Monday, September 2, 2013

Book Reveiw: Richard Russo's "Empire Falls"



          In Empire Falls, Richard Russo offers a vivid portrait of a small, New England town that has slowly succumbed to poverty since the closure of its textile mill and clothing factory several decades before the novel’s beginning. The town’s population has slowly slipped away to more prosperous townships and cities, leaving most of the town’s property in the hands of Mrs. Whiting, the widow of C. B. Whiting, the last of the Whiting dynasty’s male line. Mrs. Whiting lives alone in her hacienda by the river, on the other side of the “iron bridge” from the town—except for the times when her crippled and mentally unstable daughter Cindy, comes to visit.
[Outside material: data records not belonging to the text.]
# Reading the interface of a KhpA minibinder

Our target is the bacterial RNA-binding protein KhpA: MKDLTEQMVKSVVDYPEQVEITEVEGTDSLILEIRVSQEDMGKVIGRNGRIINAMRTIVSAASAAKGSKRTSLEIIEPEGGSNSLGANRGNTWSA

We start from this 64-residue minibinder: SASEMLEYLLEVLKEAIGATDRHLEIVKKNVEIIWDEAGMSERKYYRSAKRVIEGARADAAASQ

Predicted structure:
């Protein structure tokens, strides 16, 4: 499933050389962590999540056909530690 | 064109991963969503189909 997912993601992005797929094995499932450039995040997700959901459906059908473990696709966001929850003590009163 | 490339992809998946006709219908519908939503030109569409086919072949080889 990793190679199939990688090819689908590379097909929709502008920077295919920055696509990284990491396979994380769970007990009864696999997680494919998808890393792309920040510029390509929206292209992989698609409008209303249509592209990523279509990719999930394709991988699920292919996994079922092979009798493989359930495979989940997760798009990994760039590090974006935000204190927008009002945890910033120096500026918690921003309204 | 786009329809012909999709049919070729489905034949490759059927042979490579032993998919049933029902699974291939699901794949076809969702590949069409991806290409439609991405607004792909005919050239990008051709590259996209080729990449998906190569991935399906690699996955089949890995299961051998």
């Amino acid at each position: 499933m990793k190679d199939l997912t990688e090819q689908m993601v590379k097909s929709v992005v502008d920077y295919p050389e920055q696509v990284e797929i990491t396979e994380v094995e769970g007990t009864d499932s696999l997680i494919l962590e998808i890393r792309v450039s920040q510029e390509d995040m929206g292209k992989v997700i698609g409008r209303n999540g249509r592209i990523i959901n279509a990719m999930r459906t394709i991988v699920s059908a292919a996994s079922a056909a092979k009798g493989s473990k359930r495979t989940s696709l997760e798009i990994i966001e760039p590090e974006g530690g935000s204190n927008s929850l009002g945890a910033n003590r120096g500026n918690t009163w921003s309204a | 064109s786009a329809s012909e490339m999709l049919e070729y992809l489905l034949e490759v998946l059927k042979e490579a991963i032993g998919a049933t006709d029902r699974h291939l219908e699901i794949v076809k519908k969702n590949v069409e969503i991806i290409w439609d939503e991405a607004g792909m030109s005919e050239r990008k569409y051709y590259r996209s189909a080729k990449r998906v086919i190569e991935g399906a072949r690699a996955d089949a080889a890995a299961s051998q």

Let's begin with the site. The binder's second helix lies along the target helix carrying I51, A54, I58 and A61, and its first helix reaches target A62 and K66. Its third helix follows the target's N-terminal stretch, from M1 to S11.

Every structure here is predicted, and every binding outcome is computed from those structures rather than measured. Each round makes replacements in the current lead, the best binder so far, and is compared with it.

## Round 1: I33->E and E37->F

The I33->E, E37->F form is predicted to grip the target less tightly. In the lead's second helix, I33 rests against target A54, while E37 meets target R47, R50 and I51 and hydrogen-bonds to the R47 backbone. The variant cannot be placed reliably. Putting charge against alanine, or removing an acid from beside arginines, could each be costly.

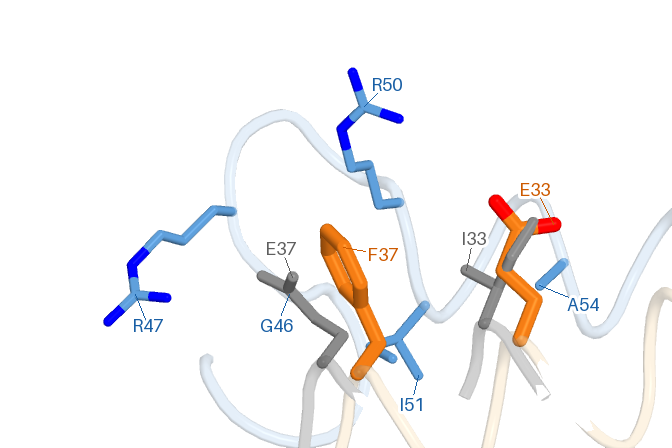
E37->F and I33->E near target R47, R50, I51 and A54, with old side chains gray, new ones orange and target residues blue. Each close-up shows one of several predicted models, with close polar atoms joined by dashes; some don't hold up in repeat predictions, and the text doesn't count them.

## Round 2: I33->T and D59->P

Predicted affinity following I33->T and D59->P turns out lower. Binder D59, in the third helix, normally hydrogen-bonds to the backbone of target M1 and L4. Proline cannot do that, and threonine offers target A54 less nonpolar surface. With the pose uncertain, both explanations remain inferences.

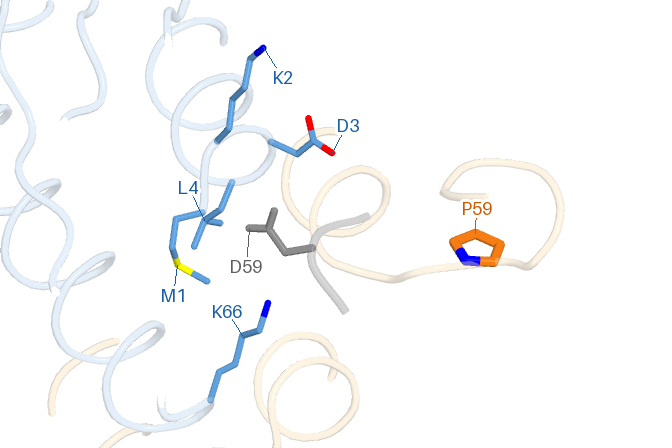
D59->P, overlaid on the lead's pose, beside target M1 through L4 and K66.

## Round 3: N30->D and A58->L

She is an old, but active and vivacious woman, who possesses a keen ability to read human character and understand the motivations of her interlocutors, so that she can more easily manipulate them.
          Russo’s novel follows Miles Roby, the proprietor of the Empire Grill, in the months the months leading up to his impending divorce. Miles has just returned from his vacation on Martha’s Vineyard, where he and his teenaged daughter, Tick, stayed with Miles’s college friends, who own on a summer home on the island. It is an annual visit that always raises, for Miles, visions of what could have been, if his mother had not fallen ill and he had not put his studies on hold to return to Empire Falls, where he subsequently fell under Mrs. Whiting’s thumb, as manager of her Empire Grill.
          Miles is a man of deep loyalties, who trusts others easily and readily, and is sure that Mrs. Whiting will honor her promise to leave the Empire Grill to him after her death,—an event that, given the woman’s good health, is still many years off—despite all evidence suggesting that Mrs. Whiting only keeps the promises that suit her. Small-town life is not an existence that Miles relishes, and it’s not a life to which he wants his daughter to succumb. He tires of the demons from his past, the living men and women who walked beside him in his youth, and continue to harass and haunt him in adulthood. He dreams of inheriting the Empire Grill so that he can sell it, and use the money to help his daughter escape the life that he could not escape.
          Slowly, and with his brother’s urging, Miles begins to take some initiatives. Together, they make the Empire Grill profitable again, though they know that the Grill’s profits can never be optimized without Mrs. Whiting’s help, which she seems unwilling to give. As Miles works to change his future, visions of his past become interspersed with the novel’s narrative, revealing more about Miles and his family’s past, as well as the town’s past. The relationship between the Robys and the Whitings, between employees and employers is also more fully revealed, and the cyclical nature of Miles’s predicament, a cycle that he is trying to break, is more fully understood.
          Russo tells a story rich with detail and imbued with true to life characters. The writing is lucid and the story is intriguing. Emotion, hope, fear, ambition, love, compassion, cruelty, hate, pettiness, and vengeance all come together in the novel through characters who are, for the most part, just behaving as readers can expect them to behave. Russo is true to his characters, and true to the ambiguity of humanity: good people have faults, and bad people also have virtues. Empire Falls steadily builds toward its climax, using small details as large stepping stones to create, out of this perceptive investigation into the human character, a heart-pounding climax that concludes with a heart-touching denouement. This was my first Russo novel, and I’m definitely interested in reading another one soon.